The dinosaur story reminded me of creationists and those who support Intelligent Design as alternatives to evolution, and call evolution just a theory, implying it isn't tested or true.  In fact, it is both tested and true.  I quote at length here from the book Why Evolution is True by Jerry A. Coyne (NY: Viking, 2009, pp. 15-16):

"According to the Oxford English Dictionary, a scientific theory is 'a statement of what are held to be the general laws, principles, or causes of something known or observed.  Thus we can speak of the 'theory of gravity' as the proposition that all objects with mass attract one another according to a strict relationship involving the distance between them.  Or we talk of the 'theory of relativity' which makes specific claims about the speed of light and the curvature of space-time.

There are two points I want to emphasize here.  First, in science,a theory is much more than just a speculation about how things are: it is a well-thought-out group of propositions meant to explain facts about the real world.  'Atomic theory' isn't just the statement that 'atoms exist'; it's a statement about how atoms interact with one another, form compounds, and behave chemically.  Similarly, the theory of evolution is more than just the statement 'evolution happened': it is an extensively documented set of principles... that explain how and why evolution happens.
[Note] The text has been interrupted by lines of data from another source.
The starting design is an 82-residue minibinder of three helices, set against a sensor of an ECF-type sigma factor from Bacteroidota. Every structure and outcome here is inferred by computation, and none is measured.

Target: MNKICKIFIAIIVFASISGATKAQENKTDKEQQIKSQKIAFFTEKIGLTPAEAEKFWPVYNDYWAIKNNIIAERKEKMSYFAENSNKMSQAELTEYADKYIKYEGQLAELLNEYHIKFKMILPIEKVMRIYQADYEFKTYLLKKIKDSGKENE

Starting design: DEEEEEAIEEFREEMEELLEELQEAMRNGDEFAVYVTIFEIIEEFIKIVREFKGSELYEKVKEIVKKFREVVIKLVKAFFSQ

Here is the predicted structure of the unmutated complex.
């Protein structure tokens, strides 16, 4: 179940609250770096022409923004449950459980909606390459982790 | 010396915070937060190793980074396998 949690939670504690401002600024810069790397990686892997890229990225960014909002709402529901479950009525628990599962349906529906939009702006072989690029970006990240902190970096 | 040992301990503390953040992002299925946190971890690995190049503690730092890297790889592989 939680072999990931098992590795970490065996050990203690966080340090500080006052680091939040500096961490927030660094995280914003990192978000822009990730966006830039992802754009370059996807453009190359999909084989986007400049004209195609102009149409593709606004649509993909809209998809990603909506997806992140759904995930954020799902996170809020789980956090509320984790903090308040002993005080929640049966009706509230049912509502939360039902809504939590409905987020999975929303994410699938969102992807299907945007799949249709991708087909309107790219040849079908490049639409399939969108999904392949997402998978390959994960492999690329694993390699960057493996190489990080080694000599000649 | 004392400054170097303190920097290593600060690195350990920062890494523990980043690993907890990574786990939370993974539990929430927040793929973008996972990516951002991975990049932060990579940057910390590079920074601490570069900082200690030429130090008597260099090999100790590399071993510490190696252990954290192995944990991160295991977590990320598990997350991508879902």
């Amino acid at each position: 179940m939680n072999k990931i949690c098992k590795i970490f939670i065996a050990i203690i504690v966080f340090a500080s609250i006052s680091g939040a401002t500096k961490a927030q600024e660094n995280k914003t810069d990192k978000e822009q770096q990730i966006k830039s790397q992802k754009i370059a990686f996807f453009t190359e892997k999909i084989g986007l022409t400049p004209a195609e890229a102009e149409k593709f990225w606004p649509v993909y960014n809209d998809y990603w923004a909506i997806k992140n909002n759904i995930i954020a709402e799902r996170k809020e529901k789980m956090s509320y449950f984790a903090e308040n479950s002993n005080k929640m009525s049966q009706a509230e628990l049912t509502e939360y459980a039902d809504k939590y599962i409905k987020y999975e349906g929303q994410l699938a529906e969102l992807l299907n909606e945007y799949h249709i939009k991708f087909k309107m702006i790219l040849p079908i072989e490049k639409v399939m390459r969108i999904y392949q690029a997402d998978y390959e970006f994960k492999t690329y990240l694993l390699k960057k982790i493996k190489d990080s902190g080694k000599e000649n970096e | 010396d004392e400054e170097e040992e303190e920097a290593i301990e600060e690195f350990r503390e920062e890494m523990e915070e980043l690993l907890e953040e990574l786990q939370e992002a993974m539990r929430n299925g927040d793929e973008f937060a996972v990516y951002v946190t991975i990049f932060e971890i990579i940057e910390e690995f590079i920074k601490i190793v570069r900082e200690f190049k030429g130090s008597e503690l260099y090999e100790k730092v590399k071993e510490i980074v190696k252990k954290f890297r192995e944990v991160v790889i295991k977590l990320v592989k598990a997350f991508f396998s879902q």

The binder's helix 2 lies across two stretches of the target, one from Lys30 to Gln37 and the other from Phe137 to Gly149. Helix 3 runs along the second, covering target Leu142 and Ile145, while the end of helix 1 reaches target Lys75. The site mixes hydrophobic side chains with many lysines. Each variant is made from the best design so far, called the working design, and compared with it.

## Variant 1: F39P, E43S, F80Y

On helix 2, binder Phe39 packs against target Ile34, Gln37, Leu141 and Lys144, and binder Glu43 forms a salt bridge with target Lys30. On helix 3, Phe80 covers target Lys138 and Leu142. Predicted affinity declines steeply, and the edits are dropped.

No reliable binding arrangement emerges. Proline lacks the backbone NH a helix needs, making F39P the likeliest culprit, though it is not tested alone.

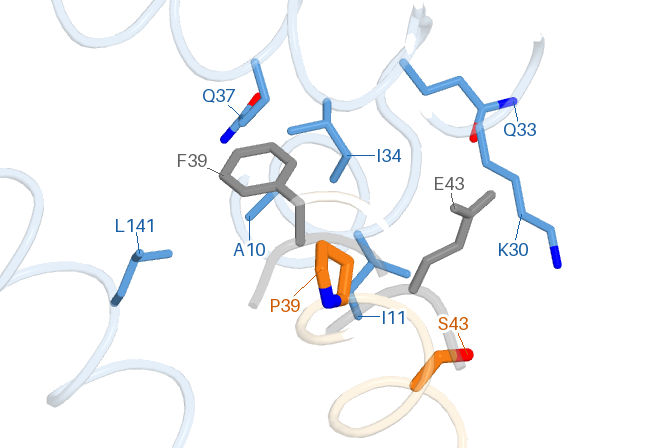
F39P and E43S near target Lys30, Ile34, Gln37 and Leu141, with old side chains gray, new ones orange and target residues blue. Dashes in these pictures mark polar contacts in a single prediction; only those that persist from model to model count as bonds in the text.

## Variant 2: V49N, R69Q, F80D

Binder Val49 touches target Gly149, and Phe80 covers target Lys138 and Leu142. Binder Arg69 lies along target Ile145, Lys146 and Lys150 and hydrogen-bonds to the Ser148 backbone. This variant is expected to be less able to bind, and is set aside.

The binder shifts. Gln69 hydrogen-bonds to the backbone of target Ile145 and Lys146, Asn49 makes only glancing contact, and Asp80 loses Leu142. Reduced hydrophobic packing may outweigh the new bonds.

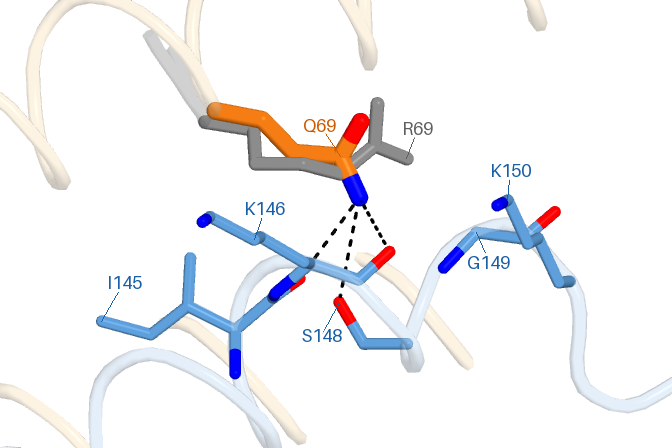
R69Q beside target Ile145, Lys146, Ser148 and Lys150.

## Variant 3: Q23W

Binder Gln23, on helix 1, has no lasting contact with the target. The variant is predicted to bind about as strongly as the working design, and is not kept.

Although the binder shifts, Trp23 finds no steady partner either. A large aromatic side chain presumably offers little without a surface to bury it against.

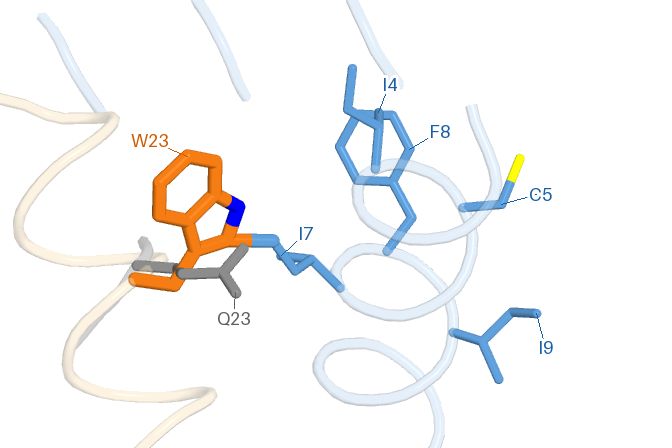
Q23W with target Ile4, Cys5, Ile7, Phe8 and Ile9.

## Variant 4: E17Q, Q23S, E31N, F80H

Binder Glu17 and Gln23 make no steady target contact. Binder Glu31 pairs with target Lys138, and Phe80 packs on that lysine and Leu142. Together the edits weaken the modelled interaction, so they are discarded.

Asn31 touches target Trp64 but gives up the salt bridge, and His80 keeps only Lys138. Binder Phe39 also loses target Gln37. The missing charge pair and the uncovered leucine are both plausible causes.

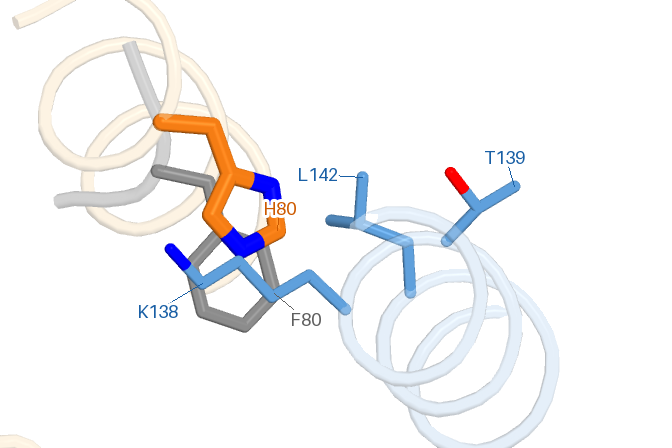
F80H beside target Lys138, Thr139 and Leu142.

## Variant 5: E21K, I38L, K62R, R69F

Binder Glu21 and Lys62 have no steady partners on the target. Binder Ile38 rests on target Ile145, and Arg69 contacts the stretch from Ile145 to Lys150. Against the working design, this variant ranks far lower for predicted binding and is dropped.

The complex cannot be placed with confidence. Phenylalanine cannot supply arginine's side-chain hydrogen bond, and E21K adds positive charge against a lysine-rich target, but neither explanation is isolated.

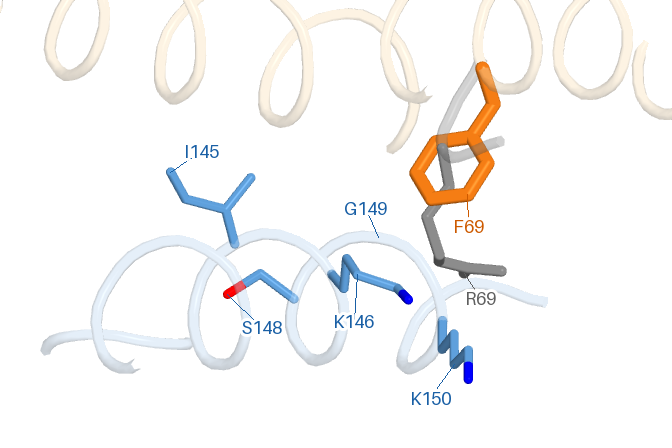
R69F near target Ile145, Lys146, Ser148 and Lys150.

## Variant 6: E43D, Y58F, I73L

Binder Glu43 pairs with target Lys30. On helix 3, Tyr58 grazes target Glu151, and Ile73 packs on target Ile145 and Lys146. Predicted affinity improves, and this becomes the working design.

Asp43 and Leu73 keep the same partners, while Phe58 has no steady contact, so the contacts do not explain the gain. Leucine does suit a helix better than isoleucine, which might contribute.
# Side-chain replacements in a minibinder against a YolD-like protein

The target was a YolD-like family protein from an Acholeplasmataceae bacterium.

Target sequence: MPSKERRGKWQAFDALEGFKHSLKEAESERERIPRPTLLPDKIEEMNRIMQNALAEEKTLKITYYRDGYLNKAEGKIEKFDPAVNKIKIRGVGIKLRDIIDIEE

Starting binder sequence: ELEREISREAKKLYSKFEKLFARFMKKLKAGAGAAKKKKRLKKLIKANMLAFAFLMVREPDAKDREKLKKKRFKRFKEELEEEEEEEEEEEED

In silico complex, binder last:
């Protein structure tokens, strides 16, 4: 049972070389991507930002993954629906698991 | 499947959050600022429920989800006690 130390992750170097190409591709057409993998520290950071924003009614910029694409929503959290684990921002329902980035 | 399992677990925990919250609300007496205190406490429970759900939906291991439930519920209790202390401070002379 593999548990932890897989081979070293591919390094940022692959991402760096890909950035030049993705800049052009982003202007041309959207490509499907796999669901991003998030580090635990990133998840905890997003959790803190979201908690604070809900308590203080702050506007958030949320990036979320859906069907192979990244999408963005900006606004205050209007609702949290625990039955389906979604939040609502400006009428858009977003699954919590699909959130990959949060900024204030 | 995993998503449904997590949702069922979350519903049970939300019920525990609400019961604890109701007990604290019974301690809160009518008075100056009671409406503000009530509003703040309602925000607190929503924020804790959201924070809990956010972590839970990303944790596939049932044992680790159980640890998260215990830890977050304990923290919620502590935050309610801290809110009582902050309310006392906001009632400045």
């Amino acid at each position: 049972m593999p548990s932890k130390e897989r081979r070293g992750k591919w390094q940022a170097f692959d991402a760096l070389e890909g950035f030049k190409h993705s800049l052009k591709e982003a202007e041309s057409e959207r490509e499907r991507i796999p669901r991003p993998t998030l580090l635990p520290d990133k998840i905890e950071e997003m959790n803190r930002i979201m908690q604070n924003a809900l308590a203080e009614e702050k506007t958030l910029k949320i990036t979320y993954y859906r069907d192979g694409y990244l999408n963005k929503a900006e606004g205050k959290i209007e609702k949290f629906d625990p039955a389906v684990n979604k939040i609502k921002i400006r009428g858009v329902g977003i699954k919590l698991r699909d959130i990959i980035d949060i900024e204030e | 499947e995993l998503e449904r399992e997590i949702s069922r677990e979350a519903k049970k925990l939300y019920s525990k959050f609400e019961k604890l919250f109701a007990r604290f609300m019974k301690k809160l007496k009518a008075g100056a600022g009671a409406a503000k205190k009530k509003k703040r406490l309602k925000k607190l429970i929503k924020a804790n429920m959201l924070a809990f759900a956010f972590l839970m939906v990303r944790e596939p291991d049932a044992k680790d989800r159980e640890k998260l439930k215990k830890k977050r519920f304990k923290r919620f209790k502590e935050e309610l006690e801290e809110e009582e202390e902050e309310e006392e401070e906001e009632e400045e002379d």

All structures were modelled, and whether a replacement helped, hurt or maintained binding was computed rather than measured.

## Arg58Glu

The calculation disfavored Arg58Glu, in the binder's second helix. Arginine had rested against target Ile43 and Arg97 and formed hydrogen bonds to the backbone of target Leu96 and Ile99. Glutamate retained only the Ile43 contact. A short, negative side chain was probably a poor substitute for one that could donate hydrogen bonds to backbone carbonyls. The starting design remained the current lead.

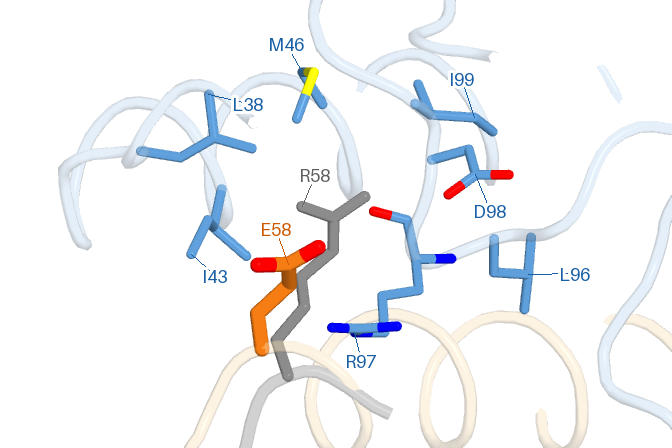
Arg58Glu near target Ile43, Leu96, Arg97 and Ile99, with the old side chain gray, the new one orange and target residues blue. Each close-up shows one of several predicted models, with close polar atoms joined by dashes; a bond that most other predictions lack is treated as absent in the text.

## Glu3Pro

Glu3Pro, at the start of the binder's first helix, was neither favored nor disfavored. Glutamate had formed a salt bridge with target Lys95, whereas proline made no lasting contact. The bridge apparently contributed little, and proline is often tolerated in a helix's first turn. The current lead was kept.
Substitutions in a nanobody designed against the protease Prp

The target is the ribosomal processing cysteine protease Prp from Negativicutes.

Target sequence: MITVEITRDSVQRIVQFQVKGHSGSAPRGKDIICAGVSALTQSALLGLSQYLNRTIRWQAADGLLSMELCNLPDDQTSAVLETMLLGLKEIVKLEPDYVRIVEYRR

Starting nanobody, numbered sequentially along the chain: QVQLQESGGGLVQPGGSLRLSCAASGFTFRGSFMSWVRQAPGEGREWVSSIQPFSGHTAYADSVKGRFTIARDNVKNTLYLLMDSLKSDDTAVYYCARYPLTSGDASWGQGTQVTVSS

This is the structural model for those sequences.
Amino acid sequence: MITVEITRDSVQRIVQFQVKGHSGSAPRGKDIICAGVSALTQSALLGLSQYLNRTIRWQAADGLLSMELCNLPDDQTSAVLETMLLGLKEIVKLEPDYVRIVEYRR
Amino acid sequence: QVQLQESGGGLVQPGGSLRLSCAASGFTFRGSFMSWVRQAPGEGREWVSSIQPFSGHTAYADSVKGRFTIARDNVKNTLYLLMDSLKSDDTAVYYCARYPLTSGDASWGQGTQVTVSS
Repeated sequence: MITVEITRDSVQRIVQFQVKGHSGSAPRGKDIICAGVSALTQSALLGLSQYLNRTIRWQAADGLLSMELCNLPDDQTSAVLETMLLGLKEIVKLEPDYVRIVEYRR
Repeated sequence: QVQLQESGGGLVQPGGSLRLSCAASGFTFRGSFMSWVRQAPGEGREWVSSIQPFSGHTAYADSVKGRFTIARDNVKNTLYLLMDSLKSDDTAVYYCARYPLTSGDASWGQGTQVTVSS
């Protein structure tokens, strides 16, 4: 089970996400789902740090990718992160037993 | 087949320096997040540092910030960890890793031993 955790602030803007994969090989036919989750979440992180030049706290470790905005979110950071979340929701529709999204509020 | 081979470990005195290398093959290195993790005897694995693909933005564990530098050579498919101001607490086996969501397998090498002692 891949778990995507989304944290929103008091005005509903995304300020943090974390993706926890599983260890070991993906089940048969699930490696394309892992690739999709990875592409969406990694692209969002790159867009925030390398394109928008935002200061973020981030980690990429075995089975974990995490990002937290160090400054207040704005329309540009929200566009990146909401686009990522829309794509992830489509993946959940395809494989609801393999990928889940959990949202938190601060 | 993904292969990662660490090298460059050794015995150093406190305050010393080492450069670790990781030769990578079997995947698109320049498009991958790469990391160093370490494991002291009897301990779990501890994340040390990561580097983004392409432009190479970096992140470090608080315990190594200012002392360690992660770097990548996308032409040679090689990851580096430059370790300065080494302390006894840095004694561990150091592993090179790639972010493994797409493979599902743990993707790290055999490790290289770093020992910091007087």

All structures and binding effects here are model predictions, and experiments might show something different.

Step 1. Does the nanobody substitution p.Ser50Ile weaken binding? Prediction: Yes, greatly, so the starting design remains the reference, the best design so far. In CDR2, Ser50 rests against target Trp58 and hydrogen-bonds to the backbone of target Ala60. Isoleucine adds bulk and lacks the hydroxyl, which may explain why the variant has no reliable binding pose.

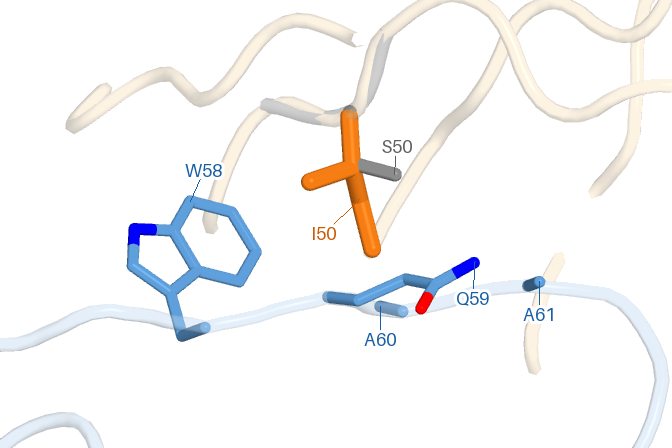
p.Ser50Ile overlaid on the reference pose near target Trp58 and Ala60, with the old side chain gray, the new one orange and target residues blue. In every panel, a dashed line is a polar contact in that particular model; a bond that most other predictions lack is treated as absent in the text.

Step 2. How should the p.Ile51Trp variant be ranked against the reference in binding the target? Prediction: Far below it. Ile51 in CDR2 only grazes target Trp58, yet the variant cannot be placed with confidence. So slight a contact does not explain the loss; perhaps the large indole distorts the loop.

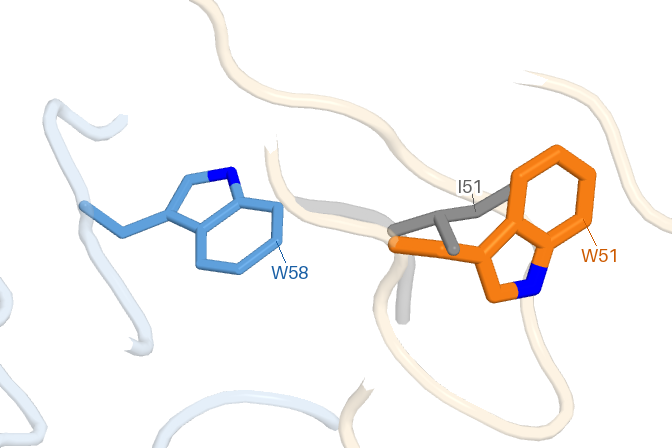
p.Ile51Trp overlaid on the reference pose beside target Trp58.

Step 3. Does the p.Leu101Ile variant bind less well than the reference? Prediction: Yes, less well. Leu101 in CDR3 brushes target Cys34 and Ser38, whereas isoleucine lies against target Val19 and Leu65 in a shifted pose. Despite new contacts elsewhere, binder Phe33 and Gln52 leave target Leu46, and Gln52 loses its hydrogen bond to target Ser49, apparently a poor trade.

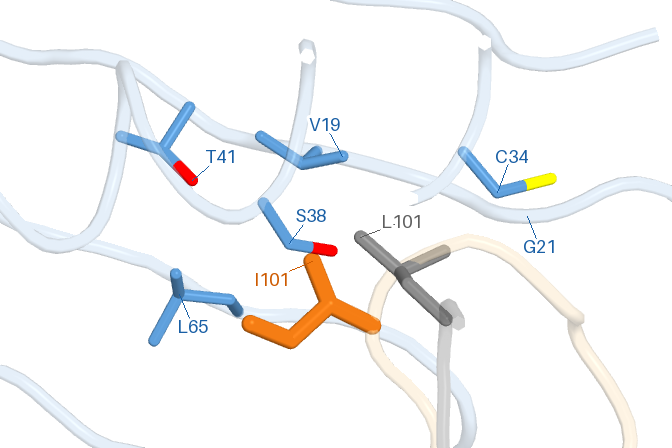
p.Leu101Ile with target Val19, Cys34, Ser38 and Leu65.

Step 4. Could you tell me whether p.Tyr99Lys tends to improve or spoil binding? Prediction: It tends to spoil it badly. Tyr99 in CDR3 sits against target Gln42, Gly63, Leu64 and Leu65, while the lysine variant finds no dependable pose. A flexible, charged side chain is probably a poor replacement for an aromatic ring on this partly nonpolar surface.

This brings us to a second point.  For a theory to be considered scientific, it must be testable and make verifiable predictions.  That is, we must be able to make observations about the real world that either support it or disprove it.  Atomic theory was initially speculative, but gained more and more credibility as data from chemistry piled up supporting the existence of atoms.  Although we couldn't actually see atoms until scanning-probe microsopy was invented in 1981 ...scientists were already convinced long before that atoms were real.  Similarly, a good theory makes predictions about what we should find if we look more closely at nature.  And if those predictions are met, it gives us more confidence that the theory is true.  Einstein's general theory of relativity, proposed in 1916, predicted that light would be bent as it passed by a large celestial body... Sure enough, Arthur Eddington verrified this prediction in 1919 by showing, during a solar eclipse, that light coming from distant stars was bent as it went by the sun, shifting the stars' apparent positions.  It was only when this prediction was verified that Einstein's theory began to be widely accepted.

Because a theory is accepted as 'true' only when its assertions and predictions are tested over and over again, and confirmed repeatedly, there is no one moment when a scientific thory suddenly becomes scientific fact."

The book goes on to detial how evolution has been tested and proven and how it has predicted things that turned out to be factual.  So, to recap, evolution is a theory, but has been well tested and found to be true.

Another point to remember is that intelligent design can never be a scientific theory, because it posits something supernatural, which can never be tested by science, which cannot measure that which is not of the natural world.